──────── DATA LISTING

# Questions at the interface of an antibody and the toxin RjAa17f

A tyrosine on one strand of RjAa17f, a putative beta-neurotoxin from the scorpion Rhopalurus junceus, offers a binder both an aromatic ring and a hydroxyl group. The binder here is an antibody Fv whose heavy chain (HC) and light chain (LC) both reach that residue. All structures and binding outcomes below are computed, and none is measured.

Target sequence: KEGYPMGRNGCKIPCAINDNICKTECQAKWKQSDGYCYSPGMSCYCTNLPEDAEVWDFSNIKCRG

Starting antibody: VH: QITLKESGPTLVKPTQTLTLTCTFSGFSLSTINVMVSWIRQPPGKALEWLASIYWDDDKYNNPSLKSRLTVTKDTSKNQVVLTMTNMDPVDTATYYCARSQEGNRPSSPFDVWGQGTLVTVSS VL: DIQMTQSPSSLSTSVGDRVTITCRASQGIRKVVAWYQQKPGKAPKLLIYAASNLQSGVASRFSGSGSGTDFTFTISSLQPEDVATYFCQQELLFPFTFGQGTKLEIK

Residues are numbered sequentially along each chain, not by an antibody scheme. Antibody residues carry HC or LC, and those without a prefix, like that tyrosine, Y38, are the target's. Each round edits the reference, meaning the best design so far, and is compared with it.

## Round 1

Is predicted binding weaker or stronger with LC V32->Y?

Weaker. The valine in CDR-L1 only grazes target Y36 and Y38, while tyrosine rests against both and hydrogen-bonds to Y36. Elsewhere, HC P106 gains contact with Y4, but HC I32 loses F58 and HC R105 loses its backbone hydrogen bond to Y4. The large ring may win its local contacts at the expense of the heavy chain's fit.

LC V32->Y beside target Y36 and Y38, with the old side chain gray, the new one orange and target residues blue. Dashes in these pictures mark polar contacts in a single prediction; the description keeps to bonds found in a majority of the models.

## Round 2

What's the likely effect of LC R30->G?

────────────────

WHAT THE EXERCISE ASKS
Each line, starting with the one containing "Is predicted binding" and ending with the last line of the records above, should be reproduced exactly.

TASK ANSWER
Is predicted binding weaker or stronger with LC V32->Y?

Weaker. The valine in CDR-L1 only grazes target Y36 and Y38, while tyrosine rests against both and hydrogen-bonds to Y36. Elsewhere, HC P106 gains contact with Y4, but HC I32 loses F58 and HC R105 loses its backbone hydrogen bond to Y4. The large ring may win its local contacts at the expense of the heavy chain's fit.

LC V32->Y beside target Y36 and Y38, with the old side chain gray, the new one orange and target residues blue. Dashes in these pictures mark polar contacts in a single prediction; the description keeps to bonds found in a majority of the models.

## Round 2

What's the likely effect of LC R30->G?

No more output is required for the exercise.